*Exercise goal:* With the pictures left out, please return exactly the line holding "Prediction: Greatly impaired" and each following line until the entries end.
+-------+
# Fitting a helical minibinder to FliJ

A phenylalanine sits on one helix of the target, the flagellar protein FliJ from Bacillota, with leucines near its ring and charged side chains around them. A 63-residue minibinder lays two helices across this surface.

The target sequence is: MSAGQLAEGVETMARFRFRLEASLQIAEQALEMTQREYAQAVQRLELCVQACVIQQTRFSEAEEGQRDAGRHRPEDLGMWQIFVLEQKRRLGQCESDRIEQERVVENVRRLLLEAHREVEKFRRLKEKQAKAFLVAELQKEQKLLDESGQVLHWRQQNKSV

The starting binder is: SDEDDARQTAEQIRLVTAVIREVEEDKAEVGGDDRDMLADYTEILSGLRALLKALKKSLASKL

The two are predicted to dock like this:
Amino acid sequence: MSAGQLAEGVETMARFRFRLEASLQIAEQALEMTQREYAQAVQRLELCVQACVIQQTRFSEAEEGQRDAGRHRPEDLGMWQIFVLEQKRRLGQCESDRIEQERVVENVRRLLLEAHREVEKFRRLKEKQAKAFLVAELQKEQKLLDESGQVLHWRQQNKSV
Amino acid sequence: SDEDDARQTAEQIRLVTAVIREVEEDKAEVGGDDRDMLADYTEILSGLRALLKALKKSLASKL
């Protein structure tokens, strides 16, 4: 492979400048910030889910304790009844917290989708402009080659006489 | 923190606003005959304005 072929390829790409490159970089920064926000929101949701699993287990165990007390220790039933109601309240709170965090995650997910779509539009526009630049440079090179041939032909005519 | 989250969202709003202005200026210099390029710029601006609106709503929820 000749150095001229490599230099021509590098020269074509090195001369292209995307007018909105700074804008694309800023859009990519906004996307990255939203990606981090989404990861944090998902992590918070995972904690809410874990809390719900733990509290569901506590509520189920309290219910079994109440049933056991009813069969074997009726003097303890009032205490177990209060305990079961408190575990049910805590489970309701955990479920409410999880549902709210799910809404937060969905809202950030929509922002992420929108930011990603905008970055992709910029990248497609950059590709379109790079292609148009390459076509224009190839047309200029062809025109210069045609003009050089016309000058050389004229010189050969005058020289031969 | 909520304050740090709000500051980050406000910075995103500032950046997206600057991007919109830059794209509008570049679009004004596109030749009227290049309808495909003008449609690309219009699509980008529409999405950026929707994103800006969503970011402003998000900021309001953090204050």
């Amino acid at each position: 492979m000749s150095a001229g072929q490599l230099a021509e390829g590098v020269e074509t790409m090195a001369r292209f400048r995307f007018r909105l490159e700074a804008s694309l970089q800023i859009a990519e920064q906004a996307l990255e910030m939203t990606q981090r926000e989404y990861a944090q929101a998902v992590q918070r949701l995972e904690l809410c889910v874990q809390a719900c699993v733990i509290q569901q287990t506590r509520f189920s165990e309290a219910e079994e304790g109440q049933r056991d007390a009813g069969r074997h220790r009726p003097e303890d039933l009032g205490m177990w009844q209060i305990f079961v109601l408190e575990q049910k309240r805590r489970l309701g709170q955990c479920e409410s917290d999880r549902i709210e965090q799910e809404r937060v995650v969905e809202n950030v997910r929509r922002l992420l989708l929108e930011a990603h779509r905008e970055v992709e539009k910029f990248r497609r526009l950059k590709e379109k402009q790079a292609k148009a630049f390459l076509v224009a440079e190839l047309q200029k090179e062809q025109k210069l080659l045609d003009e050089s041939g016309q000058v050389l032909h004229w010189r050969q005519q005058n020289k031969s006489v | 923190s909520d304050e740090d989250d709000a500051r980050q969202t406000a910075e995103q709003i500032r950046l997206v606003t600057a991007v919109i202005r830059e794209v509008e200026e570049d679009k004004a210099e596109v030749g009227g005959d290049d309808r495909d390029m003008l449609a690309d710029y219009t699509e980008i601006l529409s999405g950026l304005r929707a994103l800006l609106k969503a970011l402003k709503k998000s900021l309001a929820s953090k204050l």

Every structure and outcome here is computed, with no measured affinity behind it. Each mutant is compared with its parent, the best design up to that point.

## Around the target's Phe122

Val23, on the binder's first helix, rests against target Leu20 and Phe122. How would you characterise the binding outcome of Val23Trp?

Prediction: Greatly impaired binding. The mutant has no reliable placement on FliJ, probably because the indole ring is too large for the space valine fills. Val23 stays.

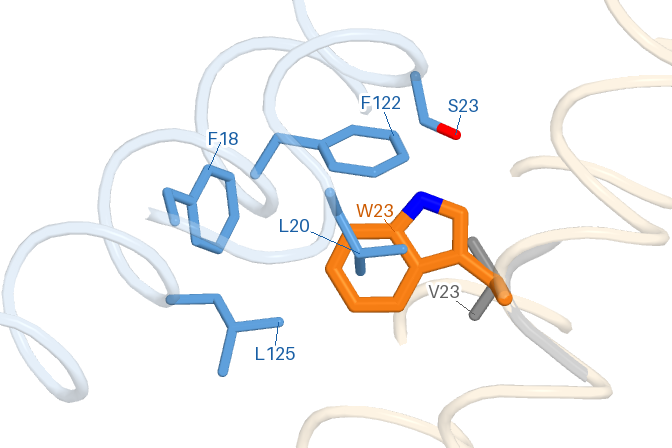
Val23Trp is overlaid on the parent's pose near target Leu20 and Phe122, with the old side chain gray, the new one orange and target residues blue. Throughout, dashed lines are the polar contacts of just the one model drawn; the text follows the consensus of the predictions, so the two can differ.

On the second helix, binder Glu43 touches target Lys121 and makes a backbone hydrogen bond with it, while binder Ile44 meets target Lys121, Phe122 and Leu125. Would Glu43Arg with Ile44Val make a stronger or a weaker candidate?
+-------+
*Answer space:*
Prediction: Greatly impaired binding. The mutant has no reliable placement on FliJ, probably because the indole ring is too large for the space valine fills. Val23 stays.

Val23Trp is overlaid on the parent's pose near target Leu20 and Phe122, with the old side chain gray, the new one orange and target residues blue. Throughout, dashed lines are the polar contacts of just the one model drawn; the text follows the consensus of the predictions, so the two can differ.

On the second helix, binder Glu43 touches target Lys121 and makes a backbone hydrogen bond with it, while binder Ile44 meets target Lys121, Phe122 and Leu125. Would Glu43Arg with Ile44Val make a stronger or a weaker candidate?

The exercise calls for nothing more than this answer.